Memories of Rt Rev Alan Wilson

The Bishop of Buckingham died suddenly on 17 February. Ecumenical colleagues have shared their thoughts on his ministry for Christian unity.

Following Bishop Alan’s sudden death many ecumenical colleagues took to social media to express their loss of a Christian leader whose ministry had touched the lives and work of many.

Born in Scotland, Bishop Alan studied at Cambridge before training for ordained ministry at Wycliffe Hall, Oxford. His entire ordained ministry was within the Diocese of Oxford, firstly as a curate in Eynsham, then Vicar in Caversham and Sandhurst, Area Dean in Sonning and then Bishop of Buckingham. He served as Bishop of Buckingham for over 20 years. Throughout his time as Bishop, he was engaged in ecumenical work throughout Buckinghamshire and he was particularly active in his support of Churches Together in Milton Keynes.

Rev Canon Helen Cameron, CTE President and Moderator of the Free Churches Group, who worked alongside Bishop Alan for seven years writes:

“The sudden and unexpected death of the Rt Revd Alan Wilson has left many of us feeling heartbroken and bereft.

Bishop Alan was a dear friend and close colleague in Milton Keynes where the regional ecumenical leaders work closely together in a context which brings great joy but also some complexity. So, for seven years  Bishop Alan and I spoke frequently along with our other denominational colleagues, we laughed together a great deal, we prayed and shared meals, as we laboured together for change and transformation. He could turn a phrase. In a moment when colleagues were assuring each other of our mutual respect and trust, he declared, “They can’t get a fag paper between us”. It was quite a graphic image of our unity in Christ. He was right.

“Bishop Alan was courageous and true. He spoke truth to power, actively supported the survivors of church abuse, urged the Church to listen to survivors and do much better, and encouraged the Church to develop a healthier understanding of the use of power and authority. He was a campaigner for LGBTIQ+ justice long before being an ally was an acceptable stance to take. He listened carefully and gently to those who disagreed with him.

“Bishop Alan was profoundly intelligent, filled with raucous laughter, a deep humanity, profound kindness and generosity of spirit. It made him a committed ecumenist and we thank God for him. He will be missed”.

Doral Hayes, CTE’s Principal Officer for Ecumenical Development and Relations who also serves as a Licenced Lay Minister in Buckinghamshire writes:

“Bishop Alan had a rare gift for hospitality, he was kind, honest, warm-hearted and open to be questioned.  He demonstrated a commitment to relational ecumenism and encouraged my own ecumenical and theological development for which I will always be grateful.  His passing is a loss to many, and I will miss his wisdom, candour and humour”.

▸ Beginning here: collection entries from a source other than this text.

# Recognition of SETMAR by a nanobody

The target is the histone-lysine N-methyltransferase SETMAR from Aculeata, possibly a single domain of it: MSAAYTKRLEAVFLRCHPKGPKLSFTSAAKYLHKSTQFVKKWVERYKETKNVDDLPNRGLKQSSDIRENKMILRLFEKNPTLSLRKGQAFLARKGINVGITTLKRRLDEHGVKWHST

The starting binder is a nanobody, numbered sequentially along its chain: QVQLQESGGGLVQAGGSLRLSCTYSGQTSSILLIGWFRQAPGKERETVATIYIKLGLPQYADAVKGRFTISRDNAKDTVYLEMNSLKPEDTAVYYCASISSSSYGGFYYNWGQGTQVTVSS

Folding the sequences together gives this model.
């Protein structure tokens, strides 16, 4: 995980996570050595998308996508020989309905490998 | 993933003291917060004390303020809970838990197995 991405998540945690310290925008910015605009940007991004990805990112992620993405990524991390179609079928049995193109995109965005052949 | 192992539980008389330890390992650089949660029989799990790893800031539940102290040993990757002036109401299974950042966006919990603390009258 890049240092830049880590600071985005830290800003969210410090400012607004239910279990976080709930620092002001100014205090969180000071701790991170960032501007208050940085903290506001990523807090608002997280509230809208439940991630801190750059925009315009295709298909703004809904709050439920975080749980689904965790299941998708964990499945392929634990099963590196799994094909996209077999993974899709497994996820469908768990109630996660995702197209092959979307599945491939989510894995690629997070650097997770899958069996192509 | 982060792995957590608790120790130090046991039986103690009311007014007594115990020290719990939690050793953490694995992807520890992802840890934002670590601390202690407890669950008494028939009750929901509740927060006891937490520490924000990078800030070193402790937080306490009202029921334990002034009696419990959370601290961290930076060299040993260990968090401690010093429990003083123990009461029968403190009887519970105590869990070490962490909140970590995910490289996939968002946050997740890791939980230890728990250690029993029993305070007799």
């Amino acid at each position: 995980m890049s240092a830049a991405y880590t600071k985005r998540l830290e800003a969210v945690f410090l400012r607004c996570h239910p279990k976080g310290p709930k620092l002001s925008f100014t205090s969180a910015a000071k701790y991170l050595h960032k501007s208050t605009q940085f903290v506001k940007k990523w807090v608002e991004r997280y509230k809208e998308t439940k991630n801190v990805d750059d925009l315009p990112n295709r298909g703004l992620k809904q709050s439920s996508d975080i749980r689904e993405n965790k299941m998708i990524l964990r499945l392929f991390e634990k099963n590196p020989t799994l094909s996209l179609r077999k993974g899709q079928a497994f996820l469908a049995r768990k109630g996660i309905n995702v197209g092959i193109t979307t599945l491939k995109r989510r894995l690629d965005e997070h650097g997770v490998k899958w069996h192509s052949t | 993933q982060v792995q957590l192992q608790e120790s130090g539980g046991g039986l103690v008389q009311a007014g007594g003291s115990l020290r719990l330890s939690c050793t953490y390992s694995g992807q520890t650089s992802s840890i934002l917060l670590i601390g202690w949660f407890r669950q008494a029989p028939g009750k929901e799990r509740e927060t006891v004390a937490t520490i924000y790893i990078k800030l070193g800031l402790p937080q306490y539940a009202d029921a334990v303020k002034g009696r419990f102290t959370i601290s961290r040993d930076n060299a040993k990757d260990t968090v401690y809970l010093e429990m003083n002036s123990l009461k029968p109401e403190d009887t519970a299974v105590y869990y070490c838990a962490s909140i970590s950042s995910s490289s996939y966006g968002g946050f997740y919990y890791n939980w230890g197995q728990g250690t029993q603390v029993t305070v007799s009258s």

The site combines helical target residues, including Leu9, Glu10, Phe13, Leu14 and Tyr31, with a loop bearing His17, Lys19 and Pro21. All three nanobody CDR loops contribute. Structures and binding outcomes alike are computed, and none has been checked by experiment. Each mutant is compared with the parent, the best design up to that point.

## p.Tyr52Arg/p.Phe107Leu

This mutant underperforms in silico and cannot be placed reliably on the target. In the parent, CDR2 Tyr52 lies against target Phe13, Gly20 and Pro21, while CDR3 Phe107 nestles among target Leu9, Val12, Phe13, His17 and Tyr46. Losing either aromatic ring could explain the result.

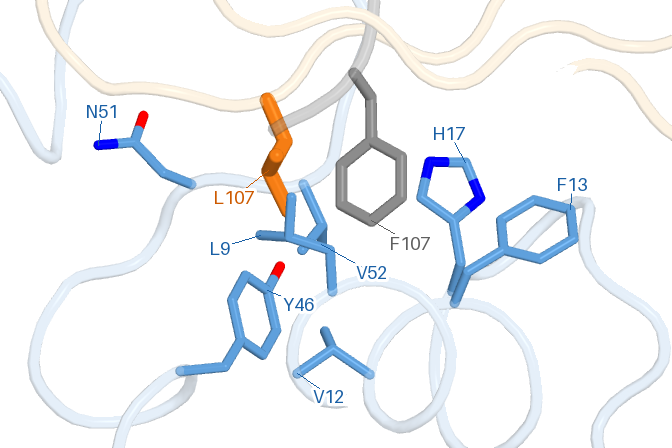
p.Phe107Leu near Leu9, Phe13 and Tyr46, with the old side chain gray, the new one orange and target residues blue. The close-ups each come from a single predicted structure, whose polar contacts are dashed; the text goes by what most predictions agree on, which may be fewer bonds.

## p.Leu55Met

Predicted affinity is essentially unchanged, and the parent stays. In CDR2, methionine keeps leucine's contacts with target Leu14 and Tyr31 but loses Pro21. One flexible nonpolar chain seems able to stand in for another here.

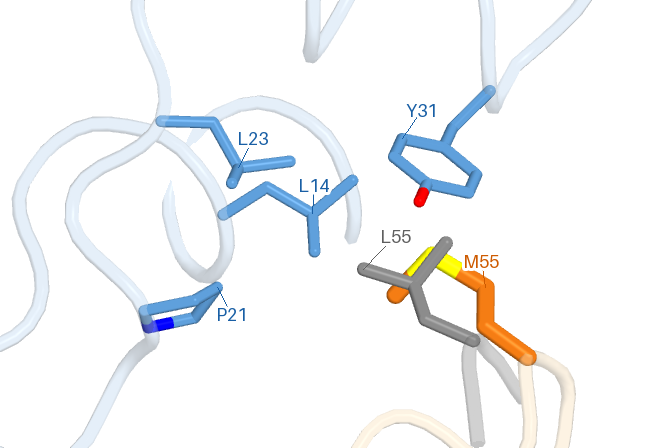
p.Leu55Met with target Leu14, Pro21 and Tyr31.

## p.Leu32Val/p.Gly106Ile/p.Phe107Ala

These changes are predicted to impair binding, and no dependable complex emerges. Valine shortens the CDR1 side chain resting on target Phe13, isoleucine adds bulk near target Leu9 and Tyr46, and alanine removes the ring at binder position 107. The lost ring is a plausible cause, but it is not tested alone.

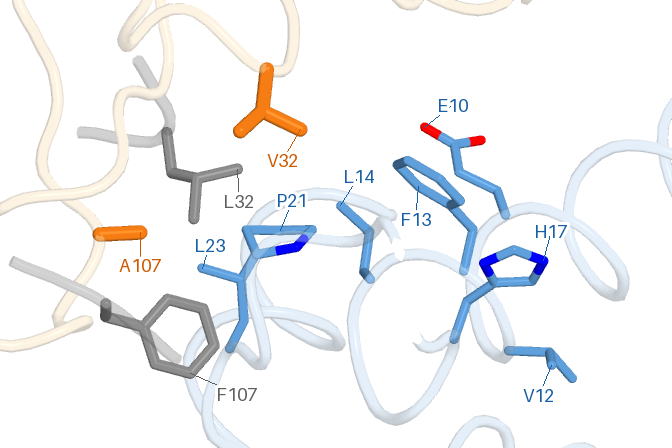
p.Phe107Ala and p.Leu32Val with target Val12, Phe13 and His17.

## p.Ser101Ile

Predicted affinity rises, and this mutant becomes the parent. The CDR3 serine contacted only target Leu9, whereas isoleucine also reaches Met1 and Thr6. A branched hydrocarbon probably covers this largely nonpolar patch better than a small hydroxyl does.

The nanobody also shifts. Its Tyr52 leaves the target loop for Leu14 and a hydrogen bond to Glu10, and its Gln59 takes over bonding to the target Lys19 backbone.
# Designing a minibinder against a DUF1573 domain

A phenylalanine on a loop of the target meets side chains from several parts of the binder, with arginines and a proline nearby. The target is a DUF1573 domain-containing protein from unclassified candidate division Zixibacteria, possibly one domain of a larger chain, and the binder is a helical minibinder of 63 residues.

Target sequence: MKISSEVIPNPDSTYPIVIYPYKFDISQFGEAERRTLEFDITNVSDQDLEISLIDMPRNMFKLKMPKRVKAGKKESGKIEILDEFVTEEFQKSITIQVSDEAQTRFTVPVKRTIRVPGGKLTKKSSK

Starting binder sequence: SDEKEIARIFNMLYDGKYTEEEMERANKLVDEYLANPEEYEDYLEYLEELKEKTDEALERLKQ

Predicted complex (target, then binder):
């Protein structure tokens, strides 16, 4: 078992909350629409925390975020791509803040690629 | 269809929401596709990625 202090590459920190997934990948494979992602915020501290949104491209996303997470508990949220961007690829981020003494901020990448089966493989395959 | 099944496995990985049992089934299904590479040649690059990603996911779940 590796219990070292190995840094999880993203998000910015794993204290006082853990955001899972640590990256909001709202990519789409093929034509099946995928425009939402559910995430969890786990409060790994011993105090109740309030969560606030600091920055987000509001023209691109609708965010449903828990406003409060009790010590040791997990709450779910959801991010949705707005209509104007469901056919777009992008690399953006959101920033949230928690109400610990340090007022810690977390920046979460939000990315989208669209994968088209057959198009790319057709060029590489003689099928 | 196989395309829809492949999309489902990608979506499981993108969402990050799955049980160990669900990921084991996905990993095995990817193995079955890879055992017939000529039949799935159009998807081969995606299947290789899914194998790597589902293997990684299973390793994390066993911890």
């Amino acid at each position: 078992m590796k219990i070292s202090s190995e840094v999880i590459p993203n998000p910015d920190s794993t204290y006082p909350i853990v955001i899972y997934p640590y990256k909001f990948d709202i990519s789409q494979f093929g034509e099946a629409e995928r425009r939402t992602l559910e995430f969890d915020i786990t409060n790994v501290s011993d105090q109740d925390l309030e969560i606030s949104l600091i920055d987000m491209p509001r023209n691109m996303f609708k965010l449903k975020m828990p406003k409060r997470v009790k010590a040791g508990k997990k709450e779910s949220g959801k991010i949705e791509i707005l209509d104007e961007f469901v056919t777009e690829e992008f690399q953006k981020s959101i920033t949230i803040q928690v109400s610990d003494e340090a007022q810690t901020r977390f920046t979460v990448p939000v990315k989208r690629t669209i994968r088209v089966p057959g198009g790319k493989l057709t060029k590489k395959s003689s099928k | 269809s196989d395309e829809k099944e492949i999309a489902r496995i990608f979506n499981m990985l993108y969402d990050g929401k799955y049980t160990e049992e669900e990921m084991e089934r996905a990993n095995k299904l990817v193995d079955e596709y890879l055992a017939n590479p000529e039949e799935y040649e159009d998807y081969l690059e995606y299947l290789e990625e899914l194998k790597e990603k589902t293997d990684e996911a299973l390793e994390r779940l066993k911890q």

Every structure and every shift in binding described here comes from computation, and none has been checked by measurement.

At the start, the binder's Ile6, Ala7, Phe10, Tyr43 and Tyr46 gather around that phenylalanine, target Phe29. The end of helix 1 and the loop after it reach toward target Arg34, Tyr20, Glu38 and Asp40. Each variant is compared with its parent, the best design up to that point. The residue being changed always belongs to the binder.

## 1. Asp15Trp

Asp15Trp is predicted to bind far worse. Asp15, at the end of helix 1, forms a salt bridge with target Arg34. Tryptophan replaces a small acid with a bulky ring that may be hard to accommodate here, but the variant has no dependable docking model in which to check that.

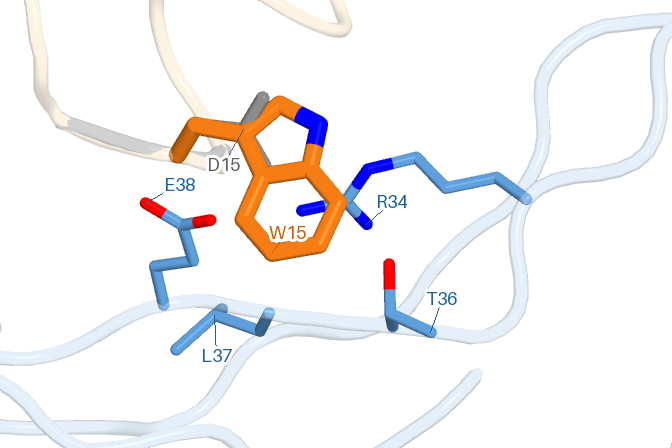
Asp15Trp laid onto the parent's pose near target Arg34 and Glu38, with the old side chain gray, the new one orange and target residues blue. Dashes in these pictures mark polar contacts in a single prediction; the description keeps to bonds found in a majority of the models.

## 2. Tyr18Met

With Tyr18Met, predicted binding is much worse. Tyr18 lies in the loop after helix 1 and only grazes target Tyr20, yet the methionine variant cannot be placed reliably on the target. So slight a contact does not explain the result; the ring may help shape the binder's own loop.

Rev. Tim Norwood, National Officer for Local Ecumenism, Church of England writes:

“I worked with Alan Wilson throughout his time as Bishop of Buckingham. 

“He was a tireless campaigner for justice, but also had a deeply pastoral heart.  He was quick to speak out on big issues, but equally willing to get involved directly.  He was genuinely pleased to host a Ukrainian family in his house.  His words were accompanied by action.

“He was not a traditional ecumenist but had a clear commitment to relational and missional unity.  He believed in Receptive Ecumenism and was keen to engage with people from all backgrounds.  I appreciated his support in the creation of Churches Together in Milton Keynes – which embodied this desire for greater breadth of engagement.  I will always remember the last event he worked on with us.  He preached one of the best sermons on Christian Unity that I have ever heard.  At the same time, he was visibly moved by the Seventh Day Adventist singers, who drew us into worship, without printed or projected text.  His appreciation of diversity was deep.  Rest in Peace, Bishop Alan”.

The Diocese of Oxford has a book of condolences for Bishop Alan.